[Material shown]

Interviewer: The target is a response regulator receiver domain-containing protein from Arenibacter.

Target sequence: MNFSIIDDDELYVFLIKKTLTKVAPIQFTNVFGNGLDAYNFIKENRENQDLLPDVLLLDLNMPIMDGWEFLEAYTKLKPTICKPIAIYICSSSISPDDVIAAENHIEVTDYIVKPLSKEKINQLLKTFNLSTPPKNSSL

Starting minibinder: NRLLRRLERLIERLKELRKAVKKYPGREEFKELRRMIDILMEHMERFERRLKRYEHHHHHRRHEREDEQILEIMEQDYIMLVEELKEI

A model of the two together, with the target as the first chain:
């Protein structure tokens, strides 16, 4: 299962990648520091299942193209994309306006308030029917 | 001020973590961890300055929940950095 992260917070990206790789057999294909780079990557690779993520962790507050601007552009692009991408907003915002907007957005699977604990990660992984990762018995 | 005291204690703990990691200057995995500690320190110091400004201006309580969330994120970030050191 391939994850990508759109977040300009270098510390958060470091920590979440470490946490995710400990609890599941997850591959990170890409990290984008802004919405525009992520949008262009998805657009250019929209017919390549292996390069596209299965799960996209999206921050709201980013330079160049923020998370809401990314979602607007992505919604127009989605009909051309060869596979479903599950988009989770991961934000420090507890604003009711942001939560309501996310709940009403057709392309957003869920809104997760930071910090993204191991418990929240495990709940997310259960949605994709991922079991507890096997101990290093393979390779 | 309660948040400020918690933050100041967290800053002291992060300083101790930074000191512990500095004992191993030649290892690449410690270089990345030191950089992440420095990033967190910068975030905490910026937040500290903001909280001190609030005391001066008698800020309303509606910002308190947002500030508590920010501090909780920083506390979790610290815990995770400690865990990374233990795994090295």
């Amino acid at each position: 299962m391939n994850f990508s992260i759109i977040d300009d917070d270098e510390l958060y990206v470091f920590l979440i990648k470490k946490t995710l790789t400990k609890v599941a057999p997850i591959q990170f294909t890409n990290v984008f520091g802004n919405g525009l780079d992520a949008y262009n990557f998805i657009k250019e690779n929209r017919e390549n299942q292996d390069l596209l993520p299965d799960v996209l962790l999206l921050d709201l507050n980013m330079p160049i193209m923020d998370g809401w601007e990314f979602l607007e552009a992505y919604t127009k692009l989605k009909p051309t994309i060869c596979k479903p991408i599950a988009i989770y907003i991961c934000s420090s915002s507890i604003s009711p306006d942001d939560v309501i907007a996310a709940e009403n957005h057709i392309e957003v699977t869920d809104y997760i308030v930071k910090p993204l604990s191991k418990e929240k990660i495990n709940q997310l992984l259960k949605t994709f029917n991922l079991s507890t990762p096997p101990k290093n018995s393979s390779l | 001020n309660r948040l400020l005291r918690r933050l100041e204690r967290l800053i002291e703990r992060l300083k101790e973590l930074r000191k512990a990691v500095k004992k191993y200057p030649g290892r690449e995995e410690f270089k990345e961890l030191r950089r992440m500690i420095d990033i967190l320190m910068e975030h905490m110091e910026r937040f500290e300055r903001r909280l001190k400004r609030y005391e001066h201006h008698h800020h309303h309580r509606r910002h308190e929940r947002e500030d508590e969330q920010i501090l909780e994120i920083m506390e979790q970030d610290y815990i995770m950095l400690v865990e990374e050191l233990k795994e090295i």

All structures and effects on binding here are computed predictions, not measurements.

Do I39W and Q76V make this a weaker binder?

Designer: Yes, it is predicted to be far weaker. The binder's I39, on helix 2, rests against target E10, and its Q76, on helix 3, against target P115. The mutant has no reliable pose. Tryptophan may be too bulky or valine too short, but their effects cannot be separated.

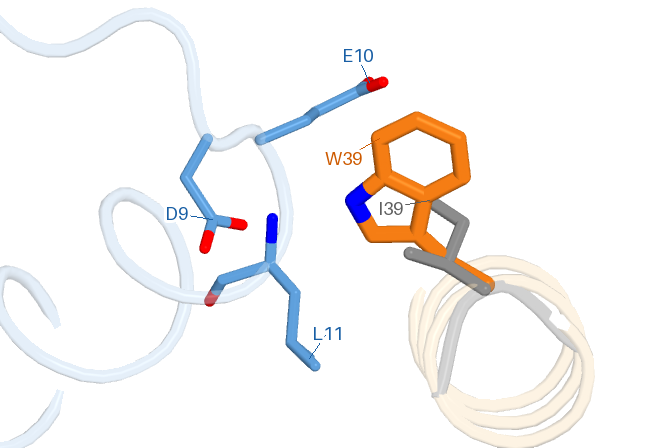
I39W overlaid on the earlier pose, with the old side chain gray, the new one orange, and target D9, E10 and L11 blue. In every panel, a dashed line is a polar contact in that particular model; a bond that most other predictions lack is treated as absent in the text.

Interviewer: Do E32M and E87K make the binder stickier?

[/Material shown]

◆ **Work task**
A bare number is expected: how many lines above contain the word "pose"?

◆ **Your solution**
2